Syed Wahaaj Ali Rizvi (ESR 11)
In a society with an uneven strata system and crippled opportunities, my parents believed in the power of education. They spared all resources possible to provide quality education. I finished my high-school as a high achiever. Ultimately the toil paid off, and I got acceptance from the National University of Science and Technology (NUST), ranked 1st in Pakistan. Later, I got a scholarship for Master’s degree in Mechanical Engineering Department of Chung Ang University (CAU), South Korea, I also served full-time in System Design with Advanced Composite (SDAC) lab as Research Assistant (RA). A two-year period at SDAC groomed my research skills. I published several journal articles on biodegradable composites of magnesium and PLA. With the diverse and multi-cultural exposure of top institutions, I opted for a Ph.D. position relevant to my Master’s research in the BioImplant MSCA program. I am proud to be selected under this prestigious program. Currently, I am based in the IMDEA materials institute, Madrid, Spain for my Ph.D. I will pursue a portion of my research in Meotec, a German company based in Aachen. BioImplant is providing me the opportunity to interact with the best minds who are changing my perspectives about life and my future. I think I will never be satisfied with my life if I could not create a positive and sound impact in our society.

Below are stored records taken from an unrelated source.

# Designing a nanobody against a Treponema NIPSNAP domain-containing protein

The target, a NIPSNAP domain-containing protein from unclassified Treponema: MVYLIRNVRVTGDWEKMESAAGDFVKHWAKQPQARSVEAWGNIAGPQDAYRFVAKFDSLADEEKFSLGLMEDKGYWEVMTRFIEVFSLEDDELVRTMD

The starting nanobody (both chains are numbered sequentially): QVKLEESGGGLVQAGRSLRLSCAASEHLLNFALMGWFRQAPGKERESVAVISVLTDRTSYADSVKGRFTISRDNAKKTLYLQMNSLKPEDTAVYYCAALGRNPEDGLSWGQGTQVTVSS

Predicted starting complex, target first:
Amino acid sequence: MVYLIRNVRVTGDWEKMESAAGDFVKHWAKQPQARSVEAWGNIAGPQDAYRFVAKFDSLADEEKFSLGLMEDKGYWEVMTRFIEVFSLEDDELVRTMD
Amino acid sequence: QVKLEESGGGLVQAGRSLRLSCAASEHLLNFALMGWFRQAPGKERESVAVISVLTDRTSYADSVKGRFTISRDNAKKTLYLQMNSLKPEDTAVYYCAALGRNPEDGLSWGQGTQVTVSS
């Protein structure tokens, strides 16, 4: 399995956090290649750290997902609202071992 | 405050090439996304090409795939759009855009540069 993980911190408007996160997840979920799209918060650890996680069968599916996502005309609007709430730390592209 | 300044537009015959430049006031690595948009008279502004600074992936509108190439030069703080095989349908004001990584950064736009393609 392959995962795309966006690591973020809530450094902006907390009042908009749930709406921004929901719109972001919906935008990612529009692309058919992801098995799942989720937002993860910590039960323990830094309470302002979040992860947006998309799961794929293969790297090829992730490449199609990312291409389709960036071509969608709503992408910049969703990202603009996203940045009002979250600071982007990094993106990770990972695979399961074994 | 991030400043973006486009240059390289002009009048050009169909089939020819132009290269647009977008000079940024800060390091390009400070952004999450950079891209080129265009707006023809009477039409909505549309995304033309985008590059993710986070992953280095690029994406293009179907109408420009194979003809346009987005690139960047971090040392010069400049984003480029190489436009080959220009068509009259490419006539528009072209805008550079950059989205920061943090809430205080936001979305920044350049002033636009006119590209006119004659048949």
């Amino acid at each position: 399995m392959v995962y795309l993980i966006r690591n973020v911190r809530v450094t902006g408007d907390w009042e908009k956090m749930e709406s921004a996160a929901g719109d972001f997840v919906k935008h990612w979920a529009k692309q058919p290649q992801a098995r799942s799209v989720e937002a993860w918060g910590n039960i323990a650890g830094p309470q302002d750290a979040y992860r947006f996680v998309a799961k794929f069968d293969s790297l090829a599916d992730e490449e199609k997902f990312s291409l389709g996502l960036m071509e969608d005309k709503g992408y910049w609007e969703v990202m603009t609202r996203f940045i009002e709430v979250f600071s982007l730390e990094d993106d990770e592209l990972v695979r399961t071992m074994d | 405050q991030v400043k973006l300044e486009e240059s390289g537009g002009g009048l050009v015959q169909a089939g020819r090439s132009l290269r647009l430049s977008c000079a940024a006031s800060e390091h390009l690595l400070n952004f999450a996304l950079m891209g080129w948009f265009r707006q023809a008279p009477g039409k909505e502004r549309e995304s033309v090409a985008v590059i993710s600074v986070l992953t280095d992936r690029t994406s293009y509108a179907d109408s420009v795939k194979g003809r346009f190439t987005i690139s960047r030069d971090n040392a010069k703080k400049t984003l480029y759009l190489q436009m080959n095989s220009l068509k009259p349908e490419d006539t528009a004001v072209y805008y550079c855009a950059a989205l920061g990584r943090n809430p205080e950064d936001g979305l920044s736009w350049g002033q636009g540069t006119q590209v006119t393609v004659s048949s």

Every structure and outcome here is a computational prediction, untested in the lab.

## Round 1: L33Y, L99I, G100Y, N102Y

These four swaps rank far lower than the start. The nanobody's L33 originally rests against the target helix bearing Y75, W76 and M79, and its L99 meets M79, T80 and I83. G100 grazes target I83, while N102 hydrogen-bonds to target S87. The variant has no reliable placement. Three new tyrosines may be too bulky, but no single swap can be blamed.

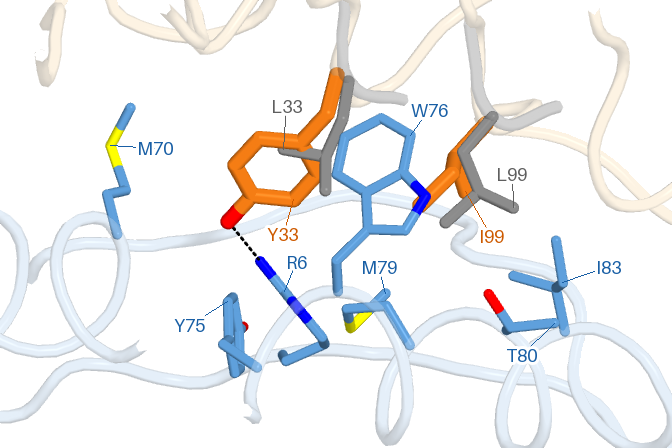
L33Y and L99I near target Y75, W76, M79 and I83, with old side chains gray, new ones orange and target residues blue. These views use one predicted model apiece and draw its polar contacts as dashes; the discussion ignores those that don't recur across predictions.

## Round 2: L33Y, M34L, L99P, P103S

I am working on a biodegradable composite material composed of PLA polymer matrix reinforced with magnesium fibers for the application of orthopedic implants. The internal extrusion/stretching capacity of the Meotec Company will be used to produce magnesium-based fibres reinforcements of ~100μm diameter. Laminated composite coupons will be produced by compression moulding after converting the magnesium fibres and PLA granules into laminas. Since magnesium fibres are highly prone to corrosion, a protective coating of PEO with optimized parameters will be applied on these fibres to improve in vitro performance. The project also involves the thermo-mechanical characterization of Mg/PLA composite. Optimum content and orientation of fibre laminas will be determined by composite computational modelling. Numerical models will also be developed for the degradation behaviour of composite. Finally, based on outcome of above tasks of project, a functional prototype bone plate with optimized mechanical and degradation behaviour will be prepared and tested in vivo.